Responsible business practices
In his presentation, leading Dutch environmentalist and member of the Club of Rome Wouter van Dieren argued that big business had no option than to embrace corporate social responsibility. Already warning of the dangers of unlimited economic growth in the early seventies, Van Dieren applauded the high priority given to Triple P by Akzo Nobel and said that global problems such as climate change, overpopulation, water shortages, and the depletion of natural resources could only be resolved when the business world seriously embraced sustainable and responsible business practices.
Director of CSR at Akzo Nobel André Veneman explained the implications of the CSR program for the future of the company and for employees. He called for engagement and enthusiasm from employees to embrace CSR and said that Akzo Nobel would only be counted as “best in class” if it was fully committed to sustainability, high environmental standards and responsible business practice.
Such an emphasis was fundamental to the company’s future success, he said, and was also why CEO Hans Wijers had put CSR so high on the agenda. In a recent interview, Wijers emphasized that CSR was not a PR exercise aimed at polishing the company’s image but was integral to the company’s economic future. He said he was convinced that the attractiveness of a company for shareholders, customers and employees will, in future, not only be determined by profits earned, but increasingly how it is valued for its responsibility towards the environment and mankind.
Sustainable funds boom
Tessa Tenant, a British financial executive who helped set up the first European Sustainability Fund in 1988, said that financial markets and shareholders are increasingly taking “soft” social, ecological and ethical issues into account. The market for sustainable funds is booming, she said, whereas old-style funds showed a clear outflow of capital.
Tenant said this is one of the main reasons why compliance with mandatory CSR guidelines is of such importance to Akzo Nobel. It will enable the company to maneuver itself into position for a positive valuation on the financial markets, where investors increasingly prefer to invest in companies that meet social and ecological criteria.

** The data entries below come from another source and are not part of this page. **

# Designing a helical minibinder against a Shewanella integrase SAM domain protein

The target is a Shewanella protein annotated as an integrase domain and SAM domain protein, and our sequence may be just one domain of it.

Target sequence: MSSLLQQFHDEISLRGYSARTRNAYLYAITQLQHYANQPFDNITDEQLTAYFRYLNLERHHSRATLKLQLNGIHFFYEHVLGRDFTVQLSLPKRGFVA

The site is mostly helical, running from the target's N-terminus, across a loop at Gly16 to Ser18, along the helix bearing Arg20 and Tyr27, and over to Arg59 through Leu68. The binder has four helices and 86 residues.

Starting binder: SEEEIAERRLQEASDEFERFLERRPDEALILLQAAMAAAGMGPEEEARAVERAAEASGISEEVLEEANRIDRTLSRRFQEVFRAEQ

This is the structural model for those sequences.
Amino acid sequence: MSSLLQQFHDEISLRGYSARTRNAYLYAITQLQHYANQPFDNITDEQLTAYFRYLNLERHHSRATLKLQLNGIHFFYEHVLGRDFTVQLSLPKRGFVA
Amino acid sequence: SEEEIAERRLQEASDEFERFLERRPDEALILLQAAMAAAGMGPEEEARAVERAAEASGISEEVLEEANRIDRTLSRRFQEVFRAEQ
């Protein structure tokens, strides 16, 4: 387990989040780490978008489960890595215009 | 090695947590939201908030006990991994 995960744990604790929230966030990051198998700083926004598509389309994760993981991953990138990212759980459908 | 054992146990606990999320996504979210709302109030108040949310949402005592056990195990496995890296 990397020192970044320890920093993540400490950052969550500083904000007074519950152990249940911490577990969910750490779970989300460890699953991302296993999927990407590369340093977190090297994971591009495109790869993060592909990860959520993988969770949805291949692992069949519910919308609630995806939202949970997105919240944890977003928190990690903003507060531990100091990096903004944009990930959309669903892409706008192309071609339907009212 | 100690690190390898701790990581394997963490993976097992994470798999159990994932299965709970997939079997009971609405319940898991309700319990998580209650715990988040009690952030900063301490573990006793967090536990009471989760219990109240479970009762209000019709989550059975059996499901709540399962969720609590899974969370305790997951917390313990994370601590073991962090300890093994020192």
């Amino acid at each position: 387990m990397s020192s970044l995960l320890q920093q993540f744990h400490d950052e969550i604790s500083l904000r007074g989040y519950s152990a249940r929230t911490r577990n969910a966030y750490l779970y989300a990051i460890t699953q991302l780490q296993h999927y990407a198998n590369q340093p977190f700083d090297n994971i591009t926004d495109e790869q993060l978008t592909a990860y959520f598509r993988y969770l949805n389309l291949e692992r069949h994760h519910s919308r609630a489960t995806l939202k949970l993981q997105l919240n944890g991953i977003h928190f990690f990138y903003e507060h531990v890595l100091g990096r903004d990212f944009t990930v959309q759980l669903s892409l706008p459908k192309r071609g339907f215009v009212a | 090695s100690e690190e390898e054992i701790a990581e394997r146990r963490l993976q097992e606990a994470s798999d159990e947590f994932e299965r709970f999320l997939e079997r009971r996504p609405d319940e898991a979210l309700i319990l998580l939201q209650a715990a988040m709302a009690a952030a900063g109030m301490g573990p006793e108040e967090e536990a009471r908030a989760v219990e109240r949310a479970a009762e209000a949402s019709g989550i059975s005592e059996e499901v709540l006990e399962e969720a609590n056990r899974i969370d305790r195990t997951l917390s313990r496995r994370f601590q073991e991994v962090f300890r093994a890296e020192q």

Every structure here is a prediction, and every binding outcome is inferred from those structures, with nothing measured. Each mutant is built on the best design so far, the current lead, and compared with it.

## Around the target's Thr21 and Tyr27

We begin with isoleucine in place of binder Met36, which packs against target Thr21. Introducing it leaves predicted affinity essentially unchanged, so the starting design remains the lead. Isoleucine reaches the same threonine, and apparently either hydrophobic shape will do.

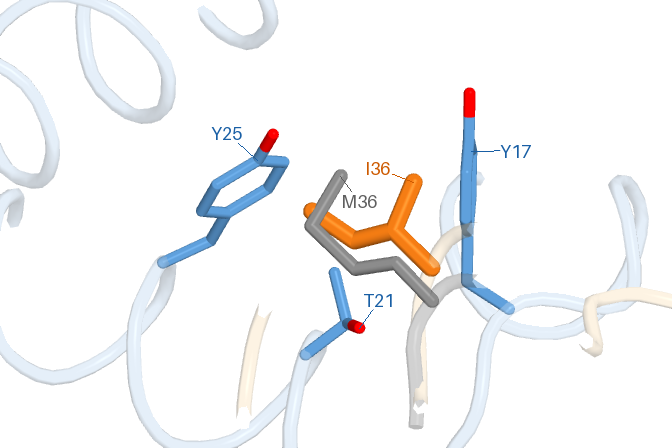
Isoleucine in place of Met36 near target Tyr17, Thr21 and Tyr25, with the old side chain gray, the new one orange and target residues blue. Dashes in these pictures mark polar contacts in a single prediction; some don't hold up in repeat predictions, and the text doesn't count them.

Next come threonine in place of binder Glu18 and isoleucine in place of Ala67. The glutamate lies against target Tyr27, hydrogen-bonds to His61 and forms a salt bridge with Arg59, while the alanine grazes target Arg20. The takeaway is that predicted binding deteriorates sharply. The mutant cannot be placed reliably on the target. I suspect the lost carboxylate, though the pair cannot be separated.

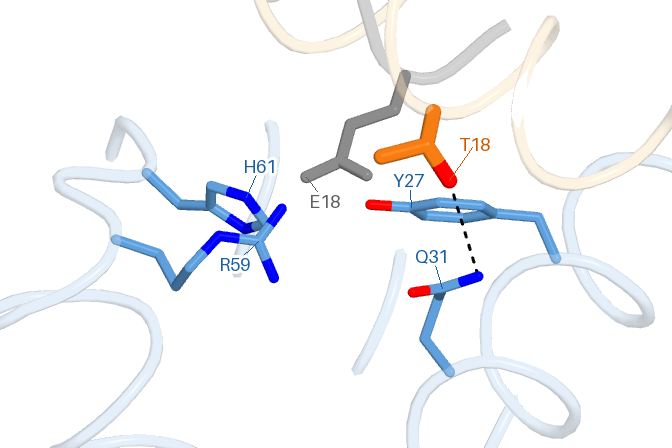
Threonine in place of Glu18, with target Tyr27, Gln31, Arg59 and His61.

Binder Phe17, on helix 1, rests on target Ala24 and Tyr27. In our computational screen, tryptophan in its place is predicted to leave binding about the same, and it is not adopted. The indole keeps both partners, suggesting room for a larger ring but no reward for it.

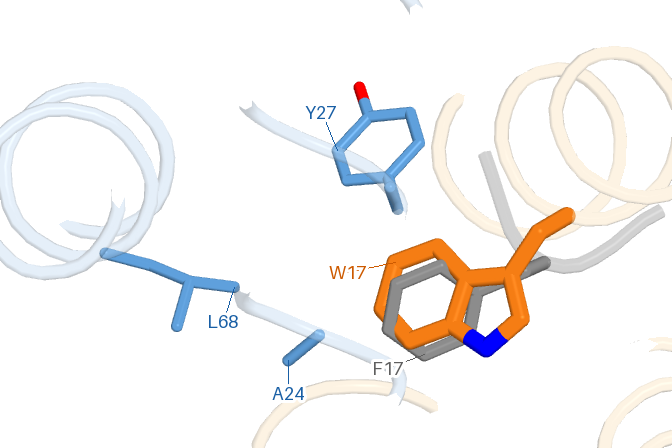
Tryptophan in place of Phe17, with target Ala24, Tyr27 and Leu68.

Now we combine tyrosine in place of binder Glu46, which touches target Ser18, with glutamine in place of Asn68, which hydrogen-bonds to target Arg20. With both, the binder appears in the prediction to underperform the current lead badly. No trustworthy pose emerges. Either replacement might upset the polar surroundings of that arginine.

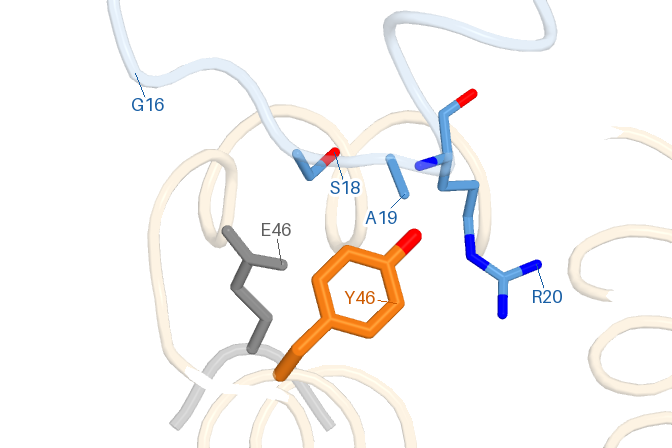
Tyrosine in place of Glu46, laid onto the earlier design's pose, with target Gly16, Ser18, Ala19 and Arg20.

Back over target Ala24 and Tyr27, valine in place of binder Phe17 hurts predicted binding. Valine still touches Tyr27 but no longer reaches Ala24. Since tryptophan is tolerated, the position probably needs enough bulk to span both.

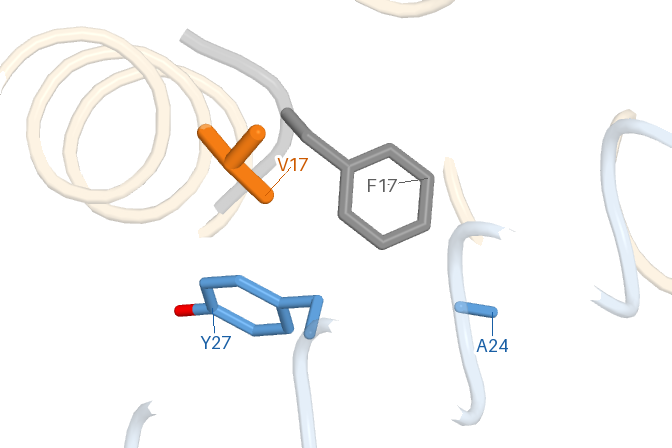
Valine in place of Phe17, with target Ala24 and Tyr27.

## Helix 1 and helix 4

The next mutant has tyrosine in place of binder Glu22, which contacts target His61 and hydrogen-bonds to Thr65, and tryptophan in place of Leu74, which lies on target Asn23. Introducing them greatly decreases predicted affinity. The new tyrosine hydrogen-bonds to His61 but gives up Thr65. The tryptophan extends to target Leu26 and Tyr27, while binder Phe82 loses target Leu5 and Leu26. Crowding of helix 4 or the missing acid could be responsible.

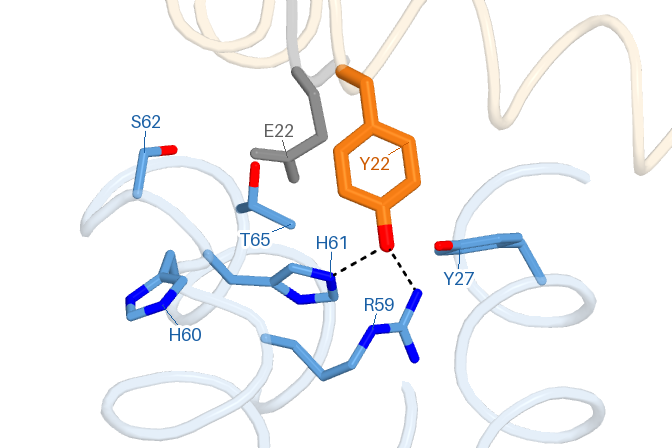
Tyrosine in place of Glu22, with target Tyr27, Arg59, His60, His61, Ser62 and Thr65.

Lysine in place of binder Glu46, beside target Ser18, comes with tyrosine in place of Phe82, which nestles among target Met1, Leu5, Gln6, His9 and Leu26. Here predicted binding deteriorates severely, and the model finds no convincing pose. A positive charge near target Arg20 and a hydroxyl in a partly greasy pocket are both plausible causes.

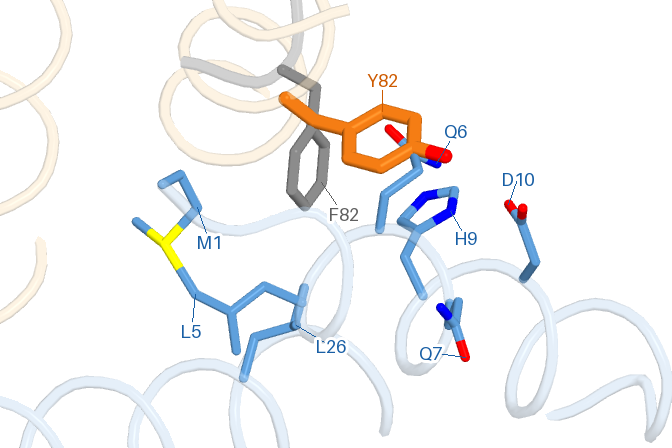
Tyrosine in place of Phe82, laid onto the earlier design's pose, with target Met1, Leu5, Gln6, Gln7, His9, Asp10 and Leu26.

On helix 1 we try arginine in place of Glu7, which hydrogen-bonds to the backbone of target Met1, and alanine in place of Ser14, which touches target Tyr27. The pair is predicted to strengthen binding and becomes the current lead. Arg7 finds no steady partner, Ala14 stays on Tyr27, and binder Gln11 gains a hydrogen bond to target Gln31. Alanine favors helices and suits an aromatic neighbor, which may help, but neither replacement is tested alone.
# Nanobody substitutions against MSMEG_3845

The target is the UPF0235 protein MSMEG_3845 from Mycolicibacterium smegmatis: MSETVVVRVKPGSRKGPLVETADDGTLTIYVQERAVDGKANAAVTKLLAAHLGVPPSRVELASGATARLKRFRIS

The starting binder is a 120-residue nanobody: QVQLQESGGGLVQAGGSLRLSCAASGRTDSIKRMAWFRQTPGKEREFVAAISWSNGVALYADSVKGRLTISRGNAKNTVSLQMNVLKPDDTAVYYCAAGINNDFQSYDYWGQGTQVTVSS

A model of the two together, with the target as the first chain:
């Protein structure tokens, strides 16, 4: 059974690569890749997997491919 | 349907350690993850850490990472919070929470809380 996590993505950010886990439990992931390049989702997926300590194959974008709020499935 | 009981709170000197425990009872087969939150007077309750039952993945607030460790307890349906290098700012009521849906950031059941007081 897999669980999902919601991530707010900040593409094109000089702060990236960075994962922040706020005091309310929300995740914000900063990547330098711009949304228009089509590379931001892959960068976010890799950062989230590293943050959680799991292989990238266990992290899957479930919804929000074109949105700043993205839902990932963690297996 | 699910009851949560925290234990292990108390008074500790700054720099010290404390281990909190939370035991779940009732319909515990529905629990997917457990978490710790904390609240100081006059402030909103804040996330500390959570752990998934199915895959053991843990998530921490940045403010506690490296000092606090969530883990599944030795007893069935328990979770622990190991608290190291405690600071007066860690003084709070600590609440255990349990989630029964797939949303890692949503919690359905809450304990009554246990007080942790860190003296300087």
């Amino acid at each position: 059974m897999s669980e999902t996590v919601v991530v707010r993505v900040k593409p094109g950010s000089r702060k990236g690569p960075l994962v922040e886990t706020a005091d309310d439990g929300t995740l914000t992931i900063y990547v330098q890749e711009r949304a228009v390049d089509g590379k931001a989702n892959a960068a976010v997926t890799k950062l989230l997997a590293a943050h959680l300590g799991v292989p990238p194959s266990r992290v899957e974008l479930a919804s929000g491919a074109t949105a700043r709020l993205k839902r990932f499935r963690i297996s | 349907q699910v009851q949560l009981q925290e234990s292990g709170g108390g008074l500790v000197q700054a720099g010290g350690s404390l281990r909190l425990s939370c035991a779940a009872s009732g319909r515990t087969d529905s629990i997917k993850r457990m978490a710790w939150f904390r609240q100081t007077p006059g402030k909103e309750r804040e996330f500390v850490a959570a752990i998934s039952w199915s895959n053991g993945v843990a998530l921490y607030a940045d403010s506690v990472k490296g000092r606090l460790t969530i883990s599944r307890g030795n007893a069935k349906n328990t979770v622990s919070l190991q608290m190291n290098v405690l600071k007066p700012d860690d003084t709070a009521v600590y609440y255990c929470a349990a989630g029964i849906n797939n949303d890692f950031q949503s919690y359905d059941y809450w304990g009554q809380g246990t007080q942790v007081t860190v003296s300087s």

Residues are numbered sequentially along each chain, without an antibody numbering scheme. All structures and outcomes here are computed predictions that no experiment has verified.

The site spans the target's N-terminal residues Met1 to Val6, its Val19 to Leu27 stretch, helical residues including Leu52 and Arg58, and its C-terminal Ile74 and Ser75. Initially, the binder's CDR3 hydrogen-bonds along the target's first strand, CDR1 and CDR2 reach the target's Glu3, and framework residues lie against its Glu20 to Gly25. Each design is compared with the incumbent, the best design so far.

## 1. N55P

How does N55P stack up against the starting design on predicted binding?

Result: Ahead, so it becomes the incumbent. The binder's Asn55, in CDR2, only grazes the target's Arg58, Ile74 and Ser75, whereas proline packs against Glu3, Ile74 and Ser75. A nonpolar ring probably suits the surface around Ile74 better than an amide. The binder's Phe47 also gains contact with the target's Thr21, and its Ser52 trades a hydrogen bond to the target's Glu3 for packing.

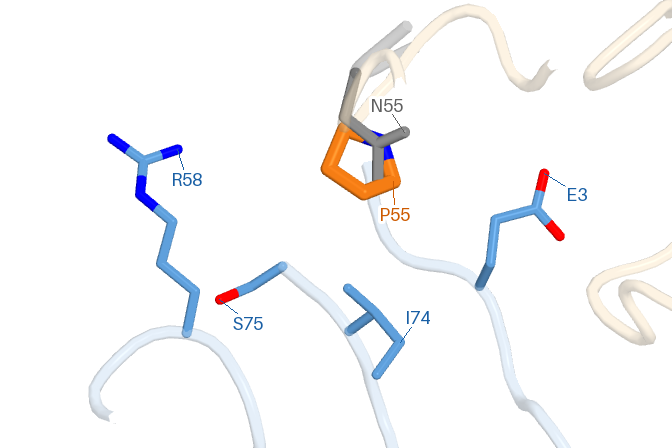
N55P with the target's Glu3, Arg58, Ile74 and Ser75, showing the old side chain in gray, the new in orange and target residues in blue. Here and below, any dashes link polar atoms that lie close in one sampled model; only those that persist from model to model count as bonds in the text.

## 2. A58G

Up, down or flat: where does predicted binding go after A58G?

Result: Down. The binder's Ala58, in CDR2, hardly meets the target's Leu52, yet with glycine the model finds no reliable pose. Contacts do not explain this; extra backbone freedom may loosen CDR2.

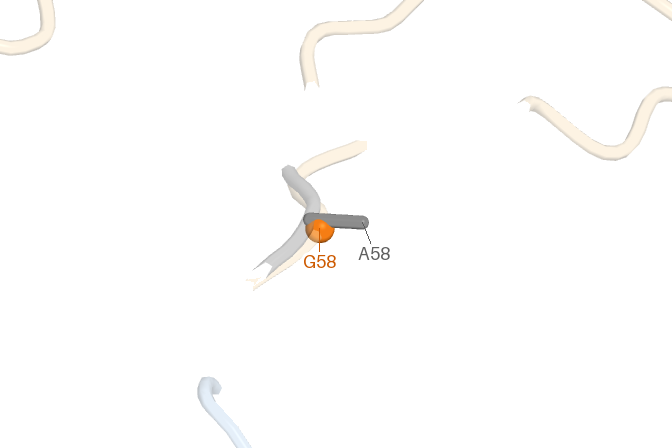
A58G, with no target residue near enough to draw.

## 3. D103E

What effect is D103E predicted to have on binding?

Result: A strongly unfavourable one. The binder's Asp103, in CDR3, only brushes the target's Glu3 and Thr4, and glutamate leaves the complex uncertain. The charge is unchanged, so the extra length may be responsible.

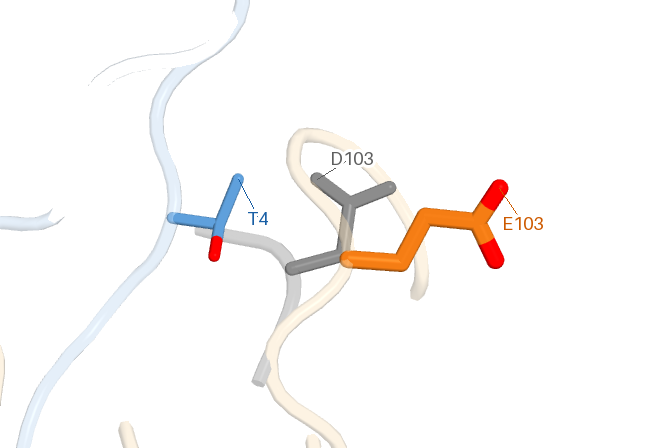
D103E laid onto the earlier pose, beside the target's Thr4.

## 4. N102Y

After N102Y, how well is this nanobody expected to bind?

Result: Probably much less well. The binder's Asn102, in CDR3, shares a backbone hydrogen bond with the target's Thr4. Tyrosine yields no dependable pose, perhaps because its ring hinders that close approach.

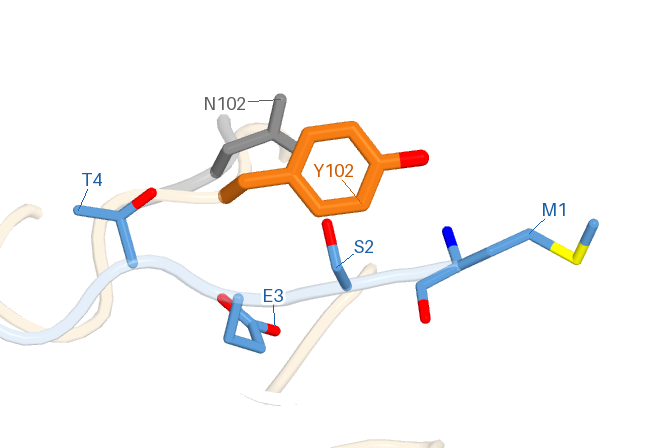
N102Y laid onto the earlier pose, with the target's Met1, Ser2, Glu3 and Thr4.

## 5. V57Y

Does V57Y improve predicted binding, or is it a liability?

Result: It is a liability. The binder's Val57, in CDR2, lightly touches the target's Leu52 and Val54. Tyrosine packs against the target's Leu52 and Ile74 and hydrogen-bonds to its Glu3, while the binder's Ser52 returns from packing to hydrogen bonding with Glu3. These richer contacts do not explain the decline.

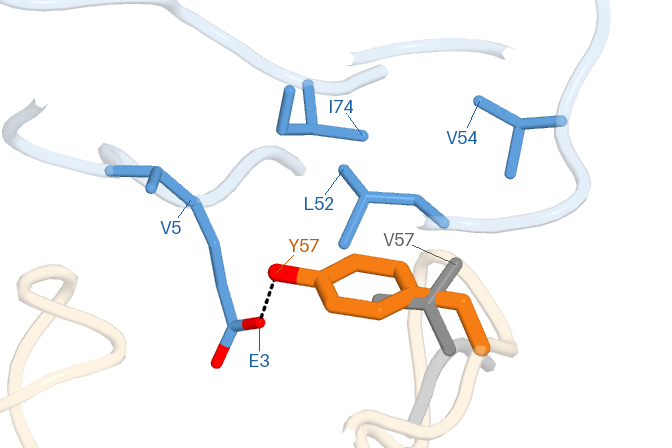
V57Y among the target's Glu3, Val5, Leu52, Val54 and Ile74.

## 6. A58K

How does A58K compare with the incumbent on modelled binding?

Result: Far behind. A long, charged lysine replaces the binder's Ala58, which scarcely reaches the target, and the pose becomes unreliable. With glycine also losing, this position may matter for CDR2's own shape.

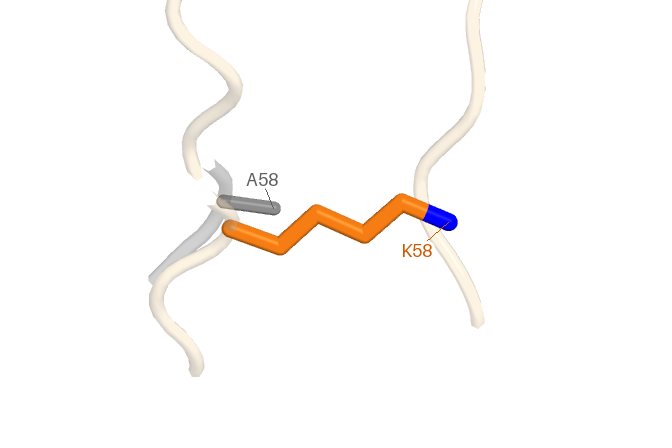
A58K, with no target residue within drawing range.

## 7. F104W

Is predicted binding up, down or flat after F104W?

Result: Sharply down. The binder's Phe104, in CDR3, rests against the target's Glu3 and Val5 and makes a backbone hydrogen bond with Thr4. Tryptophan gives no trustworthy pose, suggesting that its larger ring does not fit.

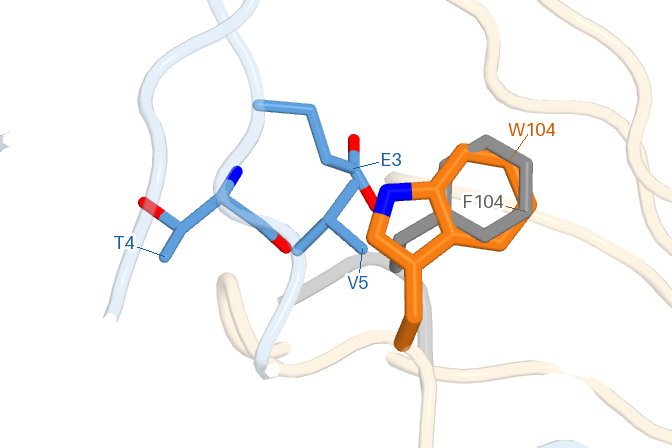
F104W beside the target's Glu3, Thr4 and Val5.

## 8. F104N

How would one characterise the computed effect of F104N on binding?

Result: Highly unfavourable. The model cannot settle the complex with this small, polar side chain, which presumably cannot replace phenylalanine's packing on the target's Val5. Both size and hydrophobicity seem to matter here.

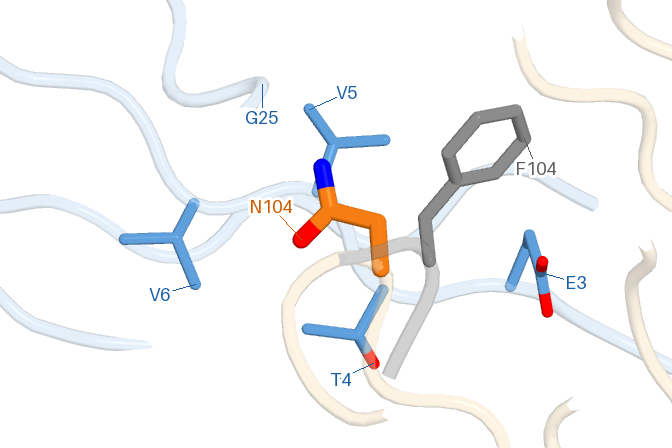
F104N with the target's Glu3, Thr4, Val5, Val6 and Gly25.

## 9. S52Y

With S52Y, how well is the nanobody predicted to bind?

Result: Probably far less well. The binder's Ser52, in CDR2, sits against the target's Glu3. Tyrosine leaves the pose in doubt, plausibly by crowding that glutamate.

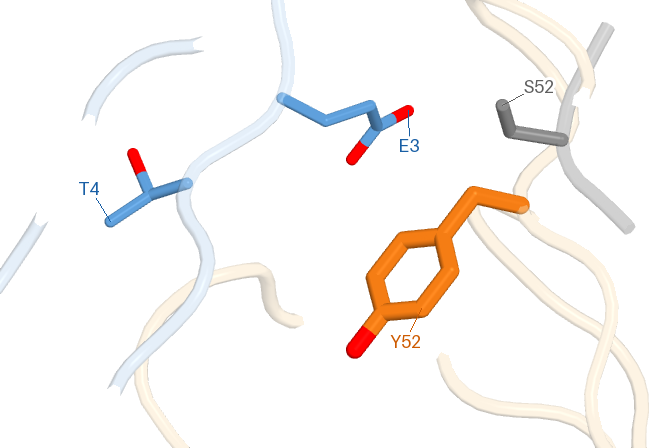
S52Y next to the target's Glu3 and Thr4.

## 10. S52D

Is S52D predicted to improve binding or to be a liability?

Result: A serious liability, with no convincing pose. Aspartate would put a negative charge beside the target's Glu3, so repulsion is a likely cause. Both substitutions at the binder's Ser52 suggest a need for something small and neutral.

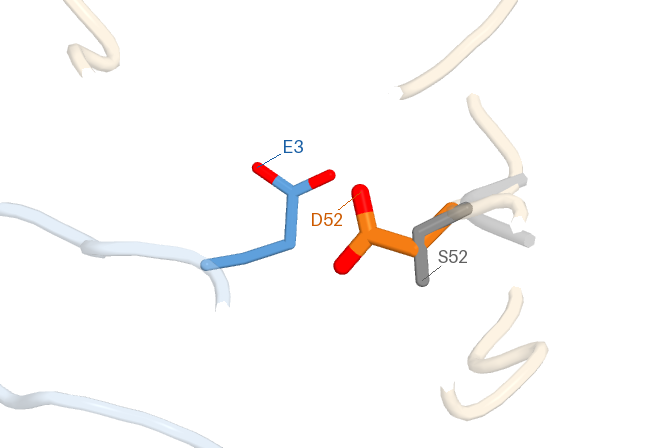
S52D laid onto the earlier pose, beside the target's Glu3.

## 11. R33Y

Closing the event, André Veneman said it was important to explain CSR in depth to all employees and to give employees at all sites the opportunity to familiarize and understand why the company wanted to integrate sustainable practices into daily business practice. This, he said, could be done in small satellite meetings which would focus on planning and executing real projects.
Presentations as well as information and help for planning a satellite conference can be found on Akzo Nobel’s website.